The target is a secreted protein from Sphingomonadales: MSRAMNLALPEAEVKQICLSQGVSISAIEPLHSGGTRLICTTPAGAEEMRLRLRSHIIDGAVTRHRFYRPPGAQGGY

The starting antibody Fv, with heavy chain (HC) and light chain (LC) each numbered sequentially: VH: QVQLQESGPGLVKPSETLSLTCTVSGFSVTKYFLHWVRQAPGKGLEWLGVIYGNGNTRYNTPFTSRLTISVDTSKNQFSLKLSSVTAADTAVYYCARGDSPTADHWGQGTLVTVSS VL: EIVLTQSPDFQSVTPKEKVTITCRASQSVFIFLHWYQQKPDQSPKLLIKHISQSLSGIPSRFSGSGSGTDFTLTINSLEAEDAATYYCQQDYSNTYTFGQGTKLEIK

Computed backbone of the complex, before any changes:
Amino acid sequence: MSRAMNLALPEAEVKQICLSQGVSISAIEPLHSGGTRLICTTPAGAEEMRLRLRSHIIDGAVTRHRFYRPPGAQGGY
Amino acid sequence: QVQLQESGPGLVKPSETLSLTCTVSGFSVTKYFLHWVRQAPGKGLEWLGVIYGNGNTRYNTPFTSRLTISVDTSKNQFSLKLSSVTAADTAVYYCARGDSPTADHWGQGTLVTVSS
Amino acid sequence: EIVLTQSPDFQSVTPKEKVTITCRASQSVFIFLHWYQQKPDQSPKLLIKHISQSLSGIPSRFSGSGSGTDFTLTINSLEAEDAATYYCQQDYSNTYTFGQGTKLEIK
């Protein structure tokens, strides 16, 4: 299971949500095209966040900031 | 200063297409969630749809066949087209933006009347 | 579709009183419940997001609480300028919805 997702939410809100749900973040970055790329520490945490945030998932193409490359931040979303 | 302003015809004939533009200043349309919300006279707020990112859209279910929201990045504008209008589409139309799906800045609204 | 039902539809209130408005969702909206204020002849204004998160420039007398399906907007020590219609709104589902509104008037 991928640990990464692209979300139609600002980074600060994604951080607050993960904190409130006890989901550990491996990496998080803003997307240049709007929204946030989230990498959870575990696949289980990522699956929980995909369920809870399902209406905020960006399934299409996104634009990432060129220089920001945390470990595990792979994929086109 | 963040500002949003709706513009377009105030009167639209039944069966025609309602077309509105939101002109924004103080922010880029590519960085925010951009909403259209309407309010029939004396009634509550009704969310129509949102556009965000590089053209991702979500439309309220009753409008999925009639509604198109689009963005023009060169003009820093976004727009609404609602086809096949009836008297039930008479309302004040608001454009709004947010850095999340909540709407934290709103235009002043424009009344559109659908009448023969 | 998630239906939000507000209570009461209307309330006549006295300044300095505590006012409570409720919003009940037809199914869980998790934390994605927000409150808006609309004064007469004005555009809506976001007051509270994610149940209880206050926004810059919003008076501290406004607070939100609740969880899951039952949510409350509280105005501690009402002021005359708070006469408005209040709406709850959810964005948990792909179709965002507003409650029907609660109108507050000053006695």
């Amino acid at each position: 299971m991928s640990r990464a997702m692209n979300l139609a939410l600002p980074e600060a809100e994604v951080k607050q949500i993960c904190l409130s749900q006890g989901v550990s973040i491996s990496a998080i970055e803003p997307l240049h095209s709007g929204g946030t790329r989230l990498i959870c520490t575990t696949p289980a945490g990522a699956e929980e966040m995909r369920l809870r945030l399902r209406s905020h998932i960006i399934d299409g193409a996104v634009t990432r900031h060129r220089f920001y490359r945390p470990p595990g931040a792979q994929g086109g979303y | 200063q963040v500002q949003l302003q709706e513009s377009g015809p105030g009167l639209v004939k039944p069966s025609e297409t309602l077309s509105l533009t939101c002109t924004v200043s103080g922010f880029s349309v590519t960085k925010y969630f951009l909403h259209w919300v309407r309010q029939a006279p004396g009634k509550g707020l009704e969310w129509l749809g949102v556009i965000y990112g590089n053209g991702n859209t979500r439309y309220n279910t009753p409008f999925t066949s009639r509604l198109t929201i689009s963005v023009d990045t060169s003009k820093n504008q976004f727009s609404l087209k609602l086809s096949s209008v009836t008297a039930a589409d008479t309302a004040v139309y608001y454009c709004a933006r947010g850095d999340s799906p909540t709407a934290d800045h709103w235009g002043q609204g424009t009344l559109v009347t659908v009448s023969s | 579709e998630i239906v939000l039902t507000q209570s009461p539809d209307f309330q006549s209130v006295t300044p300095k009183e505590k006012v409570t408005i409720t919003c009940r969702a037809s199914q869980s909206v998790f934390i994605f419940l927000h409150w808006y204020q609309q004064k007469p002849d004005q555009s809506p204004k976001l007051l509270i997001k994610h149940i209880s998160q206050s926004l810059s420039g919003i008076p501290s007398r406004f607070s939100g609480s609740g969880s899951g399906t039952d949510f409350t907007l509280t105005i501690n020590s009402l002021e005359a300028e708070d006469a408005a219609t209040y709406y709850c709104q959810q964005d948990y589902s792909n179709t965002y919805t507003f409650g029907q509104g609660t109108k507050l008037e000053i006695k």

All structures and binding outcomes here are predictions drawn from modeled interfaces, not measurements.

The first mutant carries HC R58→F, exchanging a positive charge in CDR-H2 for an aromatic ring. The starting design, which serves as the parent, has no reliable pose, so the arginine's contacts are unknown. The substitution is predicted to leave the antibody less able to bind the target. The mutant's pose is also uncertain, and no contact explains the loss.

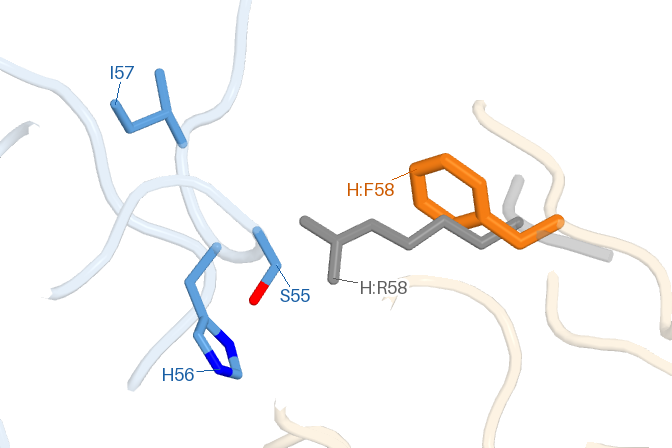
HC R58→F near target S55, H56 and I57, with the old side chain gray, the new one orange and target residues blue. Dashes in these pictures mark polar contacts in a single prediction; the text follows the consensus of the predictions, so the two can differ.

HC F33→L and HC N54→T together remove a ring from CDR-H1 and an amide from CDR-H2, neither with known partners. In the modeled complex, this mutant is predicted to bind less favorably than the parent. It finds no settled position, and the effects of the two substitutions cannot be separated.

-------

◆ **WHAT YOU NEED TO DO**
Copy, exactly and with nothing added, the lines from the one containing "HC R58→F near" through the end of the records.

◆ **RESPONSE TO THIS TASK**
HC R58→F near target S55, H56 and I57, with the old side chain gray, the new one orange and target residues blue. Dashes in these pictures mark polar contacts in a single prediction; the text follows the consensus of the predictions, so the two can differ.

HC F33→L and HC N54→T together remove a ring from CDR-H1 and an amide from CDR-H2, neither with known partners. In the modeled complex, this mutant is predicted to bind less favorably than the parent. It finds no settled position, and the effects of the two substitutions cannot be separated.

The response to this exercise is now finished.